Moving to Japan
With a high cost of living and different cultural and working etiquette, Japan is typically a challenging destination for assignees. Yet many expatriates will thrive in this new and exciting environment and often the whole family will enjoy the assignment. ExpatFinder is here to assist you in your relocation to Japan, all at the click of a button.
With its bright neon lights and larger than life signs, it’s easy to fall into the trappings of Japan’s highly urbanized cities. Despite the high quality of life, it is interesting to find how deeply rooted the Japanese are to tradition.
The "Land of the Rising Sun" totals over 3,000 islands, is between 70% to 80% forests and mountains and consists of four major islands: Hokkaido, Honshu, Shikoku and Kyushu. The climate varies from cold temperate in the northern part to subtropical in the southern area. Japan has made its mark in the auto industry, finance, transportation, publishing, electronics, broadcasting industries, tourism, steel plants, manufacturing, textiles and luxury goods industry, often credited with efficiency and dependability. The yen is the local currency.
The country is ruled by a constitutional monarchy with a parliamentary government. The head of state is the emperor (defined as "the symbol of the state and the unity of the people"), and the prime minister is the head of the government. Japan has one of the largest influxes of migrants in the world with a steady, annual flow of 15,000 immigrants. Japanese are hospitable to any foreigners or gaijin. The native tongue, Nihongo (Japanese), is the language of choice; the locals sporadically speak English, but most can understand English, as this is a prerequisite for their education. Although you can easily get ‘lost in translation', don't let it keep you from making your acquaintance with the locals.
Before moving to Japan, bring enough cash (as most merchants do not accept credit cards), financial residence card/Alien registration card, Japanese driver's license in lieu of a residence card, passport with valid visa , personal seal (inkan/hanko), and an original utility bill to help set up a bank account. Since the easiest way to pay bills is through bank transactions, make a trip to the bank as soon you are settled in your own place, and bring a valid passport, stamp (inkan), and "Certificate of Items Stated in Alien Registration Original Slip (Gaikokujin touroku genpyou kisaijikou shoumeisho)." Expats and foreigners must dress appropriately in Japan. The Japanese dress more formally, especially the middle-class adults and people with a high status in society. Most dress up just to run an errand at the store. If you choose to dress down when going out, at least make sure you look neat. A tip for Westerners: Do not expect to find western sizes/proportions in clothing. Look around; you're most likely the tallest person in the crowd. The average Japanese person is smaller, so it goes without saying that clothes and shoes come in smaller sizes than in Western countries. Take enough clothes with you when you relocate, especially for work. Japan has a low crime rate; you can have peace of mind while walking home alone.

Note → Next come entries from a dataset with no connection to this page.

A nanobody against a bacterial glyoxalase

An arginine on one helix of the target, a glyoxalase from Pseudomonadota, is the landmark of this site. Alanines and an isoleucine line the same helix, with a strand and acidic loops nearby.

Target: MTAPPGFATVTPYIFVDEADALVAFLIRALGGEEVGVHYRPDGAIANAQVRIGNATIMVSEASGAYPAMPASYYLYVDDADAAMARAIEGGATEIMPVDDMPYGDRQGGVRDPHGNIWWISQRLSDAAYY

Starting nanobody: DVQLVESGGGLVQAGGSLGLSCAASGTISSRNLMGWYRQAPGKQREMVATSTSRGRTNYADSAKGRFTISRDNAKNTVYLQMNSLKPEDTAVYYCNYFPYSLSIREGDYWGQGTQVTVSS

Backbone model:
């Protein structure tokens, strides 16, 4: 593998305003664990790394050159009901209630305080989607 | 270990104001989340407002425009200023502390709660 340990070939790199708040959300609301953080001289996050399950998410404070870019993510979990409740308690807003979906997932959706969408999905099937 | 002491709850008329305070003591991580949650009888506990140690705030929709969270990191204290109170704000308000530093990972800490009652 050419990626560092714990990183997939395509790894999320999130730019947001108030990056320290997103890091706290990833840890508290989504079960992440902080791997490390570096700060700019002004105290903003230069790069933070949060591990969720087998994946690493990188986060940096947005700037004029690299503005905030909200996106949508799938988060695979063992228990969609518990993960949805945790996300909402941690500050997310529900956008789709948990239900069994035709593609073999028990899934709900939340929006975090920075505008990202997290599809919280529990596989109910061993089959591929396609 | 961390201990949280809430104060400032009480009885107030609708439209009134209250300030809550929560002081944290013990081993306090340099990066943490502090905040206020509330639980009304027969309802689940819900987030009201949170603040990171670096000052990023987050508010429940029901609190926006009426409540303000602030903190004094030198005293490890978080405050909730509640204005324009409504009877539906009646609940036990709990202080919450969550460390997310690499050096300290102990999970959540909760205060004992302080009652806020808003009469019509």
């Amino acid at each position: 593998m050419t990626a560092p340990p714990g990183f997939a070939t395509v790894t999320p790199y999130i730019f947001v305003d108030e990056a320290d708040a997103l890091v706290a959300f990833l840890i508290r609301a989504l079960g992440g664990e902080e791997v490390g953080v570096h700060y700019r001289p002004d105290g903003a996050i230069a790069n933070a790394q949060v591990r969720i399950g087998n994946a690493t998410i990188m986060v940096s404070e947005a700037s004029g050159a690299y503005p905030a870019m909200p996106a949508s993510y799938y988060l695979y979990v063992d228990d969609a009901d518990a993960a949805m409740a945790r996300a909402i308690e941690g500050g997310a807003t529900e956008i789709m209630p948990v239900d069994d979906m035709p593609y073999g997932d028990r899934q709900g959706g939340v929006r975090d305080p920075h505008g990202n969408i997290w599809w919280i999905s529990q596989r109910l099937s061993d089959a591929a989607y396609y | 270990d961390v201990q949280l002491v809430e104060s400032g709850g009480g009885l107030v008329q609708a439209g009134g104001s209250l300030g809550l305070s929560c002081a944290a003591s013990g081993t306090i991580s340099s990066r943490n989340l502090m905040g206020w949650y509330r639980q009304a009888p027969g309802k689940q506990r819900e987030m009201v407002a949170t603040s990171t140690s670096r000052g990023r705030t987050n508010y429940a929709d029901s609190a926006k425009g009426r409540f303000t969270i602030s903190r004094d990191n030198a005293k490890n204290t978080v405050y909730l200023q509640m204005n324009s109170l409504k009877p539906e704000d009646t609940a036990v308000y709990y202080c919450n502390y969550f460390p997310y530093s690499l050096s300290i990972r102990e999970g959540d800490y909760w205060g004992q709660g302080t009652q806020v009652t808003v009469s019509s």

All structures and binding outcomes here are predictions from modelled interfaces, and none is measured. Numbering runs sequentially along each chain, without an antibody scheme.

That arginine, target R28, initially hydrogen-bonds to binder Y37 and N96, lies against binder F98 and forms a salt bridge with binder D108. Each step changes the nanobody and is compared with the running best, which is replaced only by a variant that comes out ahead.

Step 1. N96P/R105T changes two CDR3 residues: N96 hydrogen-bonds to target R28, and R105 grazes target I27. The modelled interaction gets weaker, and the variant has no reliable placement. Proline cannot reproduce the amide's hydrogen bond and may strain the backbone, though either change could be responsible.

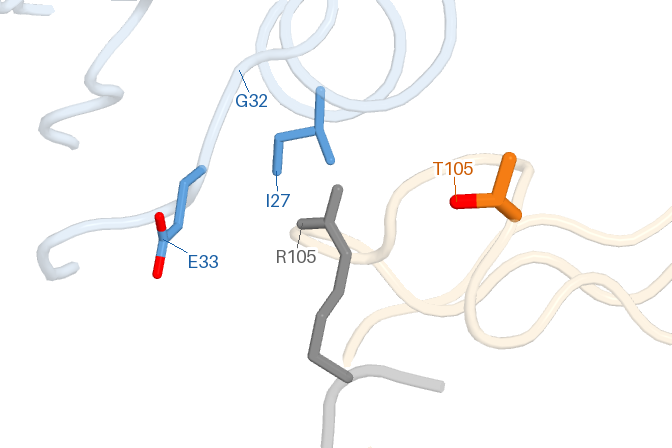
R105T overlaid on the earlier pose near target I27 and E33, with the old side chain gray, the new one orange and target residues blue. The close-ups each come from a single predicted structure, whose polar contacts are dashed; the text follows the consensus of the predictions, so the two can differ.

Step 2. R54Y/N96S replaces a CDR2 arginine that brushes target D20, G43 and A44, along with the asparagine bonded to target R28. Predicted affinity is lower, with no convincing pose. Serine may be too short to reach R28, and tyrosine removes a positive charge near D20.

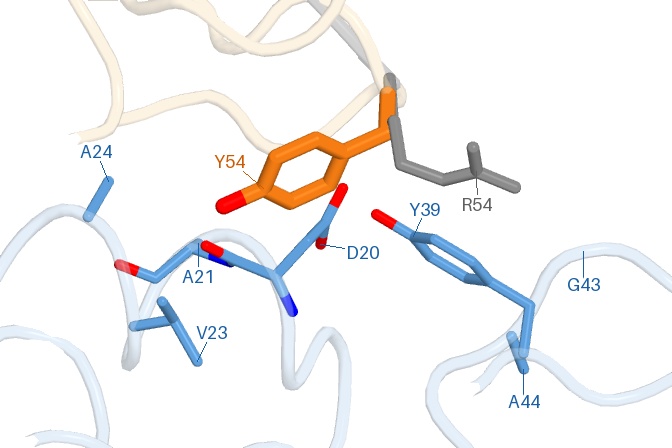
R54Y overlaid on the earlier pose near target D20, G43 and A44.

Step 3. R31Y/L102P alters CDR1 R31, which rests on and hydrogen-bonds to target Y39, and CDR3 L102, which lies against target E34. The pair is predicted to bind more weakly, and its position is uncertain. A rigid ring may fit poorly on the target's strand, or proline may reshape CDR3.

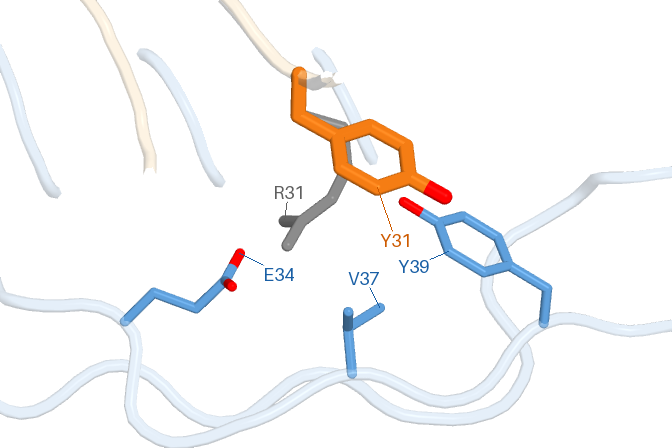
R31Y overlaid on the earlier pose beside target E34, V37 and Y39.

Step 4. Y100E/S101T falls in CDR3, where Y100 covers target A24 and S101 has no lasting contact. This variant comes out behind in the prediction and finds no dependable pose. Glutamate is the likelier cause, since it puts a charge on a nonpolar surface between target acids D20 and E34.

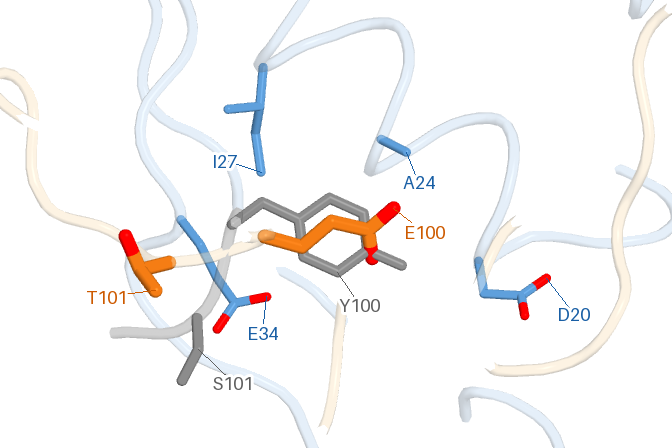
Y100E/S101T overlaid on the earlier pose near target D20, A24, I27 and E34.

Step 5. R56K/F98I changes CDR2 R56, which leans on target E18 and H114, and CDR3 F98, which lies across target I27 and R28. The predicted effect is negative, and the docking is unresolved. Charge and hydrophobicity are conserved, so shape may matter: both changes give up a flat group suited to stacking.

In Japan, cars are not usually essential as the country's state-of-the-art public transportation is highly efficient. Trains, buses and subways are easy to navigate and will take you just about anywhere, especially in the metropolitan area. If you want to live in the fast lane, then the heart of Tokyo is the place to be, while the place to be for nightlife is Osaka. In Japan, earthquakes, tremors and seasonal typhoons are part of people's lives. It is important not only to come to terms with these natural conditions, but also to learn the safety drill to follow in the event of an emergency. Familiarize yourself with your employer's disaster plan.
Make sure you register yourself and your family at your home country's embassy or consulate office. An alien registration card is needed for expats staying for more than 90 days in Japan. By law, you must carry identification (passport or alien registration card) with you at all times. The Ministry of Foreign Affairs of Japan website details the procedures for applying for a visa in Japan.